#### Given entries
---
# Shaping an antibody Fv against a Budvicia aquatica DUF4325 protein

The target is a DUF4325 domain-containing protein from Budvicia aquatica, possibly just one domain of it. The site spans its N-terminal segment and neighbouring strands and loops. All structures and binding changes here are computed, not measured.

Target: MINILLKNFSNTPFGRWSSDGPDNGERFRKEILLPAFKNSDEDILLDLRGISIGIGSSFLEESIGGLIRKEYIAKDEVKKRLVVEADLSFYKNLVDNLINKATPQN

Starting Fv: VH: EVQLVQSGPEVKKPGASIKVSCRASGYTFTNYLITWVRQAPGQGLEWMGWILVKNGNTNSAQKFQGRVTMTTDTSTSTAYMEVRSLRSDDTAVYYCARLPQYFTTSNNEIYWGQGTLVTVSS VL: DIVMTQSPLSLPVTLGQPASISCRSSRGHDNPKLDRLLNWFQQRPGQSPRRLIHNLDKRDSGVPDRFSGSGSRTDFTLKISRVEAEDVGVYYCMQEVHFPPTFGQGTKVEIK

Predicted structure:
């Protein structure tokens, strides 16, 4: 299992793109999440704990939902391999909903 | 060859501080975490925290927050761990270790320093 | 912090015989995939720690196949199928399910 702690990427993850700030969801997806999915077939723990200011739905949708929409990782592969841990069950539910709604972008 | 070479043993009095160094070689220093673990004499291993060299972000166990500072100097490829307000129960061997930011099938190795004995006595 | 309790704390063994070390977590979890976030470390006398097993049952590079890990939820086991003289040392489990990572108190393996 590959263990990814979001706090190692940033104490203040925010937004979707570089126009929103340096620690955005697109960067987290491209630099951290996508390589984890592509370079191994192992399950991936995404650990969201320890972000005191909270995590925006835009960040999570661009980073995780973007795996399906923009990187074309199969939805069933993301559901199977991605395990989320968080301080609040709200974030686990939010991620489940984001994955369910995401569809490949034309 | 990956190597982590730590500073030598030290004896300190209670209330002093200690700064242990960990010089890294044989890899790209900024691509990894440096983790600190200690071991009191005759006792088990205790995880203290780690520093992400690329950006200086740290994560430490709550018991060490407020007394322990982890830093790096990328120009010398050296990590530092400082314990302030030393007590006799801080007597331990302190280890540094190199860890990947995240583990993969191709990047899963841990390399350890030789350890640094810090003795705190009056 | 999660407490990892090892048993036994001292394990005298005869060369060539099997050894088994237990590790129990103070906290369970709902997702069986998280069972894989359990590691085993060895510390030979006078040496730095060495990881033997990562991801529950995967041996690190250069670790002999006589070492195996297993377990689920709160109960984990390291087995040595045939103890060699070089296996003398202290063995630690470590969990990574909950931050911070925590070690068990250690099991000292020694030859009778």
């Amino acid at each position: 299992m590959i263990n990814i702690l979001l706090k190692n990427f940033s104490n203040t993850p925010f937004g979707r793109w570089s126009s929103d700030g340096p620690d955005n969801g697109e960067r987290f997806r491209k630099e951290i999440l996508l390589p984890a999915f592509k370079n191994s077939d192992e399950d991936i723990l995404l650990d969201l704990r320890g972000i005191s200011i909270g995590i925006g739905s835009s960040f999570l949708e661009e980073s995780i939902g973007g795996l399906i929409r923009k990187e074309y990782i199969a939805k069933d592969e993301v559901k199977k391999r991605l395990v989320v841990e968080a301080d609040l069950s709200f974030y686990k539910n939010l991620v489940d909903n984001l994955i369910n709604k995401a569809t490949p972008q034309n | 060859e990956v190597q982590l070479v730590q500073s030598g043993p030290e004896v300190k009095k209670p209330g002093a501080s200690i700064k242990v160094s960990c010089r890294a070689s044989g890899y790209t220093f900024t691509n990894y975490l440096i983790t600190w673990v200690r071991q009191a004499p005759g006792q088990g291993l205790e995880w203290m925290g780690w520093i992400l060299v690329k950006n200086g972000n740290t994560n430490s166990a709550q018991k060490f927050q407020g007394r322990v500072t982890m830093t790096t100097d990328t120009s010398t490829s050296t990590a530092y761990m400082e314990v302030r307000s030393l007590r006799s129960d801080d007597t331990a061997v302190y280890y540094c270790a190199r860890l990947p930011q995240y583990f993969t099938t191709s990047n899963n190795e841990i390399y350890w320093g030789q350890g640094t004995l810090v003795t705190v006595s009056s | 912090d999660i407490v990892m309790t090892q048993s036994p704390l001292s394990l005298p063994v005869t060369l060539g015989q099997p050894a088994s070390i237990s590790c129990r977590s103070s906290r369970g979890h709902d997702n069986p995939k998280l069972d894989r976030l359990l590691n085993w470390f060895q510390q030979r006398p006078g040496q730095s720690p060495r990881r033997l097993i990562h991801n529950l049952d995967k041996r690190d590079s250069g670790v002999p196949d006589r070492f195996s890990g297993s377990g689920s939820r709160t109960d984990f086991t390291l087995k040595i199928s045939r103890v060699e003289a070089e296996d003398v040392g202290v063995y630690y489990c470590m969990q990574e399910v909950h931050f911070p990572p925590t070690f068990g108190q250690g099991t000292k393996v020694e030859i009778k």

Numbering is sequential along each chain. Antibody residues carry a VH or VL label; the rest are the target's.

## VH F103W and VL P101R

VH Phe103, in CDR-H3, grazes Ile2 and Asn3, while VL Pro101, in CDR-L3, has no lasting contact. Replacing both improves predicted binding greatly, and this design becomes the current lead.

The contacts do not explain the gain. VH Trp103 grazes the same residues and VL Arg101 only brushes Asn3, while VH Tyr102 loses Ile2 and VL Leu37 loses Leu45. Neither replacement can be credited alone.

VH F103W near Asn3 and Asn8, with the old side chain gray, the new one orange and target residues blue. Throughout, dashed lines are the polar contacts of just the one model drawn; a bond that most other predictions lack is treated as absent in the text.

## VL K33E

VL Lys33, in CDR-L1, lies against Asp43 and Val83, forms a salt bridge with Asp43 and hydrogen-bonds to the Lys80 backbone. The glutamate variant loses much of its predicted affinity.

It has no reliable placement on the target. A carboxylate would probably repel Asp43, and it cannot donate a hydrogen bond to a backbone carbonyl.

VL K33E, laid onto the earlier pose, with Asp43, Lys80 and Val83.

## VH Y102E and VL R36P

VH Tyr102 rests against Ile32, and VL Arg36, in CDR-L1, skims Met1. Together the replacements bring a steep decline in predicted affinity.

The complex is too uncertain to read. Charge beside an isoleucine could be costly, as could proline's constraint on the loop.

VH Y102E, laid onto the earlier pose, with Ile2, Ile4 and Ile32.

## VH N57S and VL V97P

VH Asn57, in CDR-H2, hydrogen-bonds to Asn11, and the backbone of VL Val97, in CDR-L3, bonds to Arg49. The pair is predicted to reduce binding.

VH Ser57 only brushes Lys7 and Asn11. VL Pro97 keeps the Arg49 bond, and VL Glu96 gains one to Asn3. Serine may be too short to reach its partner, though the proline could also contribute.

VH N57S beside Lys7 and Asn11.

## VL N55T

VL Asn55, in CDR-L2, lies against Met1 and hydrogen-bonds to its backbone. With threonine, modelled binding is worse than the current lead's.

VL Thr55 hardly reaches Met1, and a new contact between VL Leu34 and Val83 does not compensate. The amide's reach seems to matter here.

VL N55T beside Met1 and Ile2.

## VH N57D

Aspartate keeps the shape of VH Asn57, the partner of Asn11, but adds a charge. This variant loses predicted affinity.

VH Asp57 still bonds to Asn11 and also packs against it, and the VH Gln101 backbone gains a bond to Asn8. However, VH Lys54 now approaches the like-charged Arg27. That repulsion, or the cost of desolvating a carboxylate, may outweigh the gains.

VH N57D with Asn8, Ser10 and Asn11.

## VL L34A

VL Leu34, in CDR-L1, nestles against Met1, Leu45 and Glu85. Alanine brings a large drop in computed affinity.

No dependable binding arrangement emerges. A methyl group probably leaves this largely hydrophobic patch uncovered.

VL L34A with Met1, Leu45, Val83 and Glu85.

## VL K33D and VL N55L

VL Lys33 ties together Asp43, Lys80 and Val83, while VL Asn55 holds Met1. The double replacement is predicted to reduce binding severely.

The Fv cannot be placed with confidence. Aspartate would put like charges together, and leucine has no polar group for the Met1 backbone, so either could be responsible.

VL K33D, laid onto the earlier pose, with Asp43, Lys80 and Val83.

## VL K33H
---
#### Problem requirements
The line with "The Fv cannot" and every line after it up to the end of the entries: output those exactly, and only those.

#### Completed task
The Fv cannot be placed with confidence. Aspartate would put like charges together, and leucine has no polar group for the Met1 backbone, so either could be responsible.

VL K33D, laid onto the earlier pose, with Asp43, Lys80 and Val83.

## VL K33H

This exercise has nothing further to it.